What was I thinking of? How could I have imagined him so poorly? Not notice the hurt that was not linked to the color of his skin, or the blood that beat beneath it. But to some other thing that longed for authenticity, for a right to be in this place, effortlessly without needing to acquire a false face, a laughless grin, a talking posture. I have been careless and stupid and it infuriates me to discover (again) how unreliable I am.

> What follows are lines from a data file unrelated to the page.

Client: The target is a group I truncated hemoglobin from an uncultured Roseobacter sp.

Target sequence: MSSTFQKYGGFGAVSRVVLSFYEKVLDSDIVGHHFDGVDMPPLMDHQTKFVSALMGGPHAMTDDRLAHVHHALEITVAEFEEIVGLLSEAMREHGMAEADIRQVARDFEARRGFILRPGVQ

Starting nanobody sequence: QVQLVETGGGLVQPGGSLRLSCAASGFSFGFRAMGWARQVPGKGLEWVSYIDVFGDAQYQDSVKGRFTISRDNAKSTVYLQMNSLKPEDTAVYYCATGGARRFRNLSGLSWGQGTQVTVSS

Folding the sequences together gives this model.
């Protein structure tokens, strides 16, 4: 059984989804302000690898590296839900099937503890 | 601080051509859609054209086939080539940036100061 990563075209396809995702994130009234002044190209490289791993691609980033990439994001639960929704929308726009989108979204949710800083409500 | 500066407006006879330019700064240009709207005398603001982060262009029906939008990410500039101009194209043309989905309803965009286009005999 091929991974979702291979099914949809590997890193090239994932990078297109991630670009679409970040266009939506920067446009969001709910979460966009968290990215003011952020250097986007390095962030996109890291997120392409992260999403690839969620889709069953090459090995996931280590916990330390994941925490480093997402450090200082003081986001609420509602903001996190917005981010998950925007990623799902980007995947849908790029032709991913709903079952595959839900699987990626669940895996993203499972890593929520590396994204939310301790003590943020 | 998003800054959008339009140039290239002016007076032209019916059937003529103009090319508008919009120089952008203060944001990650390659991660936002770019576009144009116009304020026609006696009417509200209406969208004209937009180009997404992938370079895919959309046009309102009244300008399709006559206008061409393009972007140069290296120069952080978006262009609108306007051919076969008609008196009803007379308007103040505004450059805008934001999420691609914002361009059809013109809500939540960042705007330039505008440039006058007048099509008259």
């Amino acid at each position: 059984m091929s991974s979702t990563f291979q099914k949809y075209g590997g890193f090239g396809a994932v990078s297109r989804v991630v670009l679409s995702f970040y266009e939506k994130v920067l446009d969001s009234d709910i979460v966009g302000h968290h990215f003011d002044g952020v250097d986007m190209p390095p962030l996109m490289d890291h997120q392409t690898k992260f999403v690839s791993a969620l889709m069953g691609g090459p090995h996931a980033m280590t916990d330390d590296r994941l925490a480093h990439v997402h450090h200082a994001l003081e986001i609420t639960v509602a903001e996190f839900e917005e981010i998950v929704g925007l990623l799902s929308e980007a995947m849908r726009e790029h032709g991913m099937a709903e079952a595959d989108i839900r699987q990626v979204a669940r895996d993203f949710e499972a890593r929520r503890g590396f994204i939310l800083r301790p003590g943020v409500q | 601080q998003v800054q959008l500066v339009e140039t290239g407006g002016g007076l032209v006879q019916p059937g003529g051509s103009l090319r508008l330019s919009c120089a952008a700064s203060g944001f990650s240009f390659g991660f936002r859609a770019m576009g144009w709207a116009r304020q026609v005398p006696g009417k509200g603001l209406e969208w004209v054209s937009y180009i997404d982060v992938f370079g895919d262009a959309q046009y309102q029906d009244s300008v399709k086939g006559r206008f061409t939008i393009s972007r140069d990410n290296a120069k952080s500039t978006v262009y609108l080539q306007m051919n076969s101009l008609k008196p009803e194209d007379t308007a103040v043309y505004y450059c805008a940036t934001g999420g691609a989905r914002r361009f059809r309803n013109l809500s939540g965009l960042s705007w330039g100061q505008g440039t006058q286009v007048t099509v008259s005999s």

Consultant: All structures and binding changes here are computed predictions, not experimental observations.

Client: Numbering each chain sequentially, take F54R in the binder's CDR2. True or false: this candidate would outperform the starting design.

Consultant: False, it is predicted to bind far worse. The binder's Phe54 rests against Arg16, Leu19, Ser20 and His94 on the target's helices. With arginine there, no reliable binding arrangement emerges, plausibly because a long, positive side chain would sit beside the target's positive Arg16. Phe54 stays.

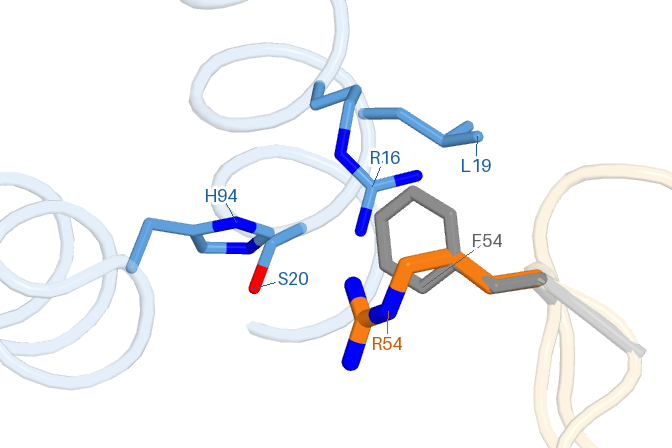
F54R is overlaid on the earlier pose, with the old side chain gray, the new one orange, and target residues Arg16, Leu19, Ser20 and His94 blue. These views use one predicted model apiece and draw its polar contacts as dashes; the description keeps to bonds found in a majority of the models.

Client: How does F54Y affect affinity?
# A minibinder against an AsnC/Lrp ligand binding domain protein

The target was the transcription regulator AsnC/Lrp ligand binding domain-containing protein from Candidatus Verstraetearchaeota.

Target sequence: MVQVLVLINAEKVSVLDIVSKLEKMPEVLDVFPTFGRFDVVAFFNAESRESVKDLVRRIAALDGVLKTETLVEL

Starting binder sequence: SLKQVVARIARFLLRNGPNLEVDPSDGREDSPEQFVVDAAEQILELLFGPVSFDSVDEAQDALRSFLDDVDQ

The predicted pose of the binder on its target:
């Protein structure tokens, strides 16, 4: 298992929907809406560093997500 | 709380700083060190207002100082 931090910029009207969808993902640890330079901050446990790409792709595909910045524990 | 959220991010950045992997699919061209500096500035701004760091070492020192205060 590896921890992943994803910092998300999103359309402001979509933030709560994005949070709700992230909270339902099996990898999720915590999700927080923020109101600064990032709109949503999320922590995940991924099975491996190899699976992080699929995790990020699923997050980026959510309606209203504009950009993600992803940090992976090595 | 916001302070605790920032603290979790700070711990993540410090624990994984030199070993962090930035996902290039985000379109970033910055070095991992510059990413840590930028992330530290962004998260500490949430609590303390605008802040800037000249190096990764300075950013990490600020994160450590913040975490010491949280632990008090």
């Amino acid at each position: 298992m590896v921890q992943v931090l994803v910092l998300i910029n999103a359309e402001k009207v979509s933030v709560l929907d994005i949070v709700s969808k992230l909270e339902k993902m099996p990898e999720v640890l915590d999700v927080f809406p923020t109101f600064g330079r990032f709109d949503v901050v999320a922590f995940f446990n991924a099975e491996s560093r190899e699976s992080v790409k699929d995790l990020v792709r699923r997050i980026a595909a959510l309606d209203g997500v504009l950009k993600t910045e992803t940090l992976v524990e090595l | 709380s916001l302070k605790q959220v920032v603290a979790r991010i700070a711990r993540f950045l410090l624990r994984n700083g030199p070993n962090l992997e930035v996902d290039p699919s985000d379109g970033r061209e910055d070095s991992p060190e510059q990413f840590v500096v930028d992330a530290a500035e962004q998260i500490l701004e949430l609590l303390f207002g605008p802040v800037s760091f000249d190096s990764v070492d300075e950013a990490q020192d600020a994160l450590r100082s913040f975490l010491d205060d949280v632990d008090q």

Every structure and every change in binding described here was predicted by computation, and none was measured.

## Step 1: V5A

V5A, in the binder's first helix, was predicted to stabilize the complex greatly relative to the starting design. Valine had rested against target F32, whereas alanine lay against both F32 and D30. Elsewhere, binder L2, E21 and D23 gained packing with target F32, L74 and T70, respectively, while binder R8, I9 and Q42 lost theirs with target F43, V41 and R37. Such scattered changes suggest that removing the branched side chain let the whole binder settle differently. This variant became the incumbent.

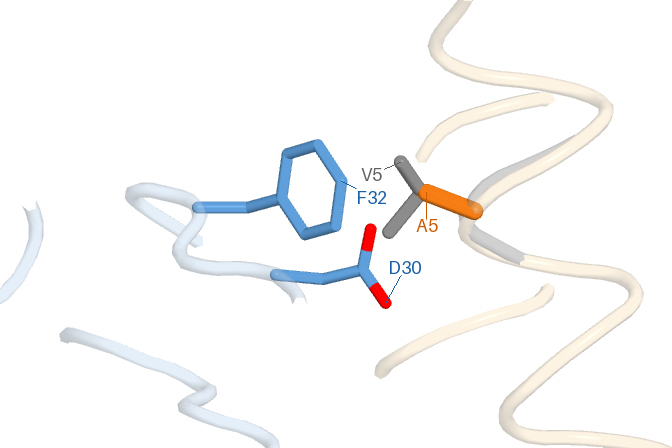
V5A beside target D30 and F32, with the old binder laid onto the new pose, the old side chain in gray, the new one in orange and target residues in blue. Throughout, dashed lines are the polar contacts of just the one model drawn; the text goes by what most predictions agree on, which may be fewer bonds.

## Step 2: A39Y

Had she run away, escaped? Or had she been overtaken by smoke, fire, panic, helplessness? […] Immediately Joe fell to his hands and knees, whispering: “Is it you? Just say it. Say anything.” Someone near him was breathing. Turning around he examined the place he had just exited. Every movement and leaf shift seemed to be her. “Give me a sign, then you don’t have to say nothing. Let me see your hand. Just stick it out someplace and I’ll go; I promise. A sign.” He begged, pleaded for her hand until the light grew even smaller. “You my mother?” Yes. No. Both. Either. But not this nothing.
The way she said it. Not like the ‘me’ was some tough somebody, or somebody she had put together for show. But like, like somebody she favored and could count on. A secret somebody you didn’t have to feel sorry for or have to fight for. Somebody who wouldn’t have to steal a ring to get back at white people and then lie and say it was a present from them. I wanted the ring back not just because my mother asks me have I found it yet. It’s beautiful. But although it belongs to me, it’s not mine. I love it, but there’s a trick in it and I have to agree to the trick to say it’s mine. Reminds me of the tricky blonde kid living inside Mrs. Trace’s head. A present taken from white folks, given to me when I was too young to say No thank you.
But I can’t say that aloud; I can’t tell anyone that I have been waiting for this all my life and that being chosen to wait is the reason I can. If I were able I’d say it. Say make me, remake me. You are free to do it and I am free to let you because look, look. Look where your hands are. Now.